Our new book is called Random Curiosity. Perhaps the word 'Random' is superfluous, perhaps not. We feel that curiosity by nature has a random character. This might be triggered by some new observation, some new thoughts that have been idling around our mind, a chance encounter with a restless soul, or just because we have grown up suddenly, or hit by a Cosmic Ray somewhere in the brain! In preparing the final version of this book I had full collaboration, criticism, and corrections from my son Dr. Rahul Pal. Rahul, a serious young scientist from the National Institute of Immunology, has been a long time co-worker, even though we come from different disciplines. Every answer has been tried on him and often corrected. We did have differences. Rahul often gets impatient with my folksy and bazaari style. He sometimes feels that I insult the exactitude of serious science. He often prevails, but not always. He does not sulk if I do not fall in line. This book is somewhat bigger. It is based on questions, answered mainly in Malayala Manorama and The Tribune; and thus gleaned from their weekly columns. We were surprised and delighted, for the questions kept pouring in. I firmly believe that it is this stream of questions that has kept me young and "childlike". Yes, "childlike" is a description I find rather flattering at this stage of my life.

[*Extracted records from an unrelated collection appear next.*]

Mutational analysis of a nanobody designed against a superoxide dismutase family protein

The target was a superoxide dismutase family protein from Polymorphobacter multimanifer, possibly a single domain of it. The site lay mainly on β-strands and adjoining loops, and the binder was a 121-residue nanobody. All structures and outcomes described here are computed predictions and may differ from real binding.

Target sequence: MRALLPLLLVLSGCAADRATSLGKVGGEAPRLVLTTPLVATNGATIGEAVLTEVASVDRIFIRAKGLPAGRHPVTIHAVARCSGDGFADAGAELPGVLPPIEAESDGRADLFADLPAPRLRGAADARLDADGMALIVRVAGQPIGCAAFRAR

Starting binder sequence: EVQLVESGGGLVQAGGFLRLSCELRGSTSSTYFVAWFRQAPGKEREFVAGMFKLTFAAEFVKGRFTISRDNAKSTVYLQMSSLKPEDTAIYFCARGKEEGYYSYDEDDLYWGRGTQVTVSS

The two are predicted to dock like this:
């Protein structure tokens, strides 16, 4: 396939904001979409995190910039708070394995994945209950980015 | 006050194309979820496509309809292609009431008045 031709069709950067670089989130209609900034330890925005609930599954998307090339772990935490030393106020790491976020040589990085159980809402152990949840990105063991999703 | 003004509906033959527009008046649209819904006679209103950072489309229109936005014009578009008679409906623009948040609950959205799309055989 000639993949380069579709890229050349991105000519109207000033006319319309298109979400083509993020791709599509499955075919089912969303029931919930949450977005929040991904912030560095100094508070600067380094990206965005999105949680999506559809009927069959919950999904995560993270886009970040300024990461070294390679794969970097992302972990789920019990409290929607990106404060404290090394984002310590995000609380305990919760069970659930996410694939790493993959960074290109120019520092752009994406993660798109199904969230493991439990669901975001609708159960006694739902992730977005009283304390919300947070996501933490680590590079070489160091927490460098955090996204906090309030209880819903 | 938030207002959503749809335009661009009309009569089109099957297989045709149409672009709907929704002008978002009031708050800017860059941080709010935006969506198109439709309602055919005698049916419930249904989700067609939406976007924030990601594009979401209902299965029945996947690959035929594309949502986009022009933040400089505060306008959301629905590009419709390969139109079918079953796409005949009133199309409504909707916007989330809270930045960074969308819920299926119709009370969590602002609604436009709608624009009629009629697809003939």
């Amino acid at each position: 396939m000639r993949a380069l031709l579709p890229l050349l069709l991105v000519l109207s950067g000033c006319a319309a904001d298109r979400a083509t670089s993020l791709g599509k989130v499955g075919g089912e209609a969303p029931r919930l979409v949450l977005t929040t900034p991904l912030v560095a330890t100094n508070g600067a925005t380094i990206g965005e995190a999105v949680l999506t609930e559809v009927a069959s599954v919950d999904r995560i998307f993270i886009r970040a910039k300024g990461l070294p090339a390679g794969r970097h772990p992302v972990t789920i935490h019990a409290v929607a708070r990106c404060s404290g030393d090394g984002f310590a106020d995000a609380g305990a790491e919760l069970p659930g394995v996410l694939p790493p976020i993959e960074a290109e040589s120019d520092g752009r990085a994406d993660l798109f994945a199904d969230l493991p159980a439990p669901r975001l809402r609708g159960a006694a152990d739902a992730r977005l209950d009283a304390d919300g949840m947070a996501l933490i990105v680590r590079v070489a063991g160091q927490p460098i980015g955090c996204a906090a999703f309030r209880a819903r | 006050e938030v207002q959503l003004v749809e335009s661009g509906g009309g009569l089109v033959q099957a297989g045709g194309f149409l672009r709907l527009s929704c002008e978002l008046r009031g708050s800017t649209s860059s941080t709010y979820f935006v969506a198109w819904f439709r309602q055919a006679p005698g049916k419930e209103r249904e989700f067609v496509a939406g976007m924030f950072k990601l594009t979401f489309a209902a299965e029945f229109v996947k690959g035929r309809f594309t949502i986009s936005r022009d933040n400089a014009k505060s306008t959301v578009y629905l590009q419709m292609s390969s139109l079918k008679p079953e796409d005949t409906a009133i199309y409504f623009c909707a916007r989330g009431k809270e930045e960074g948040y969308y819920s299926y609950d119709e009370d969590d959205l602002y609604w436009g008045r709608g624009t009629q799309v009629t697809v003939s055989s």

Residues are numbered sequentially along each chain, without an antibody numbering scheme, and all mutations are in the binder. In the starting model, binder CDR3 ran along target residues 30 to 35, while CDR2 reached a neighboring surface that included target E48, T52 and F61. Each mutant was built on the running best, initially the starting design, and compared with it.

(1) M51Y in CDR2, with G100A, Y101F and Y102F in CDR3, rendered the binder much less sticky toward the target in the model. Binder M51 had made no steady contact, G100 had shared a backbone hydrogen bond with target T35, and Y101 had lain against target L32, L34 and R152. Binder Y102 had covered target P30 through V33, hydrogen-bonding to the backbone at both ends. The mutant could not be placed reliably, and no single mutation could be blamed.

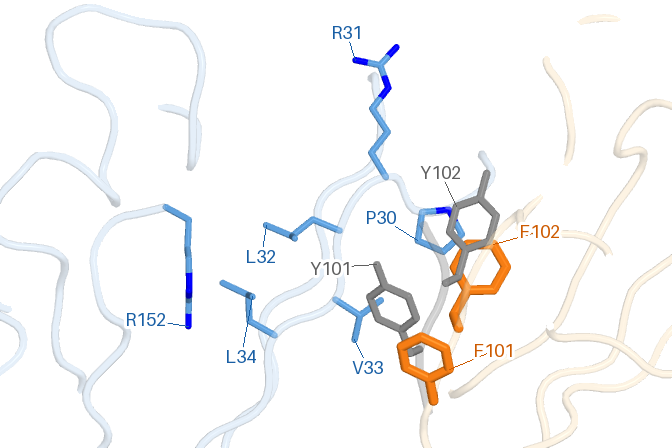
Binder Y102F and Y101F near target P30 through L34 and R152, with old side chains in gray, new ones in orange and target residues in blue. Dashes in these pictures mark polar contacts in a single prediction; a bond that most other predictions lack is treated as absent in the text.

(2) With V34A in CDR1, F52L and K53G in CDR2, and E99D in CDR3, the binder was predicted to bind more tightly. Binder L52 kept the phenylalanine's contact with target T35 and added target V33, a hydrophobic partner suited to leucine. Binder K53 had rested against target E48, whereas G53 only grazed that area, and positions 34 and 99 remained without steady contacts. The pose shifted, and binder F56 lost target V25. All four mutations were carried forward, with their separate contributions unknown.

My wondering now is catalyzed and inspired by children. They often make me look at things that had passed me by. I try not to avoid inconvenient questions. But I hope I do not become too pedantic or fundamentalist in my thinking. This interaction with children is a precious gift — much beyond what I could have dreamt of at this time of my life. Initially the questions came through post but now they mostly come through e-mail. We hope that this collection, based on six years of interaction, might be amusing, joyful or instructive for readers. The basic contribution springs from the curiosity of children and others who keep writing. We continue to learn. In the end a few words about the organization of the material in this book. We have purposely decided that each question stands on its own. Therefore, we have put them in as randomly as they came. The list of the questions appearing in the text has been provided in the form of contents page; and an exhaustive index has been given at the end for the readers' benefit. We are sure this arrangement would work for the easy reading of Random Curiosity.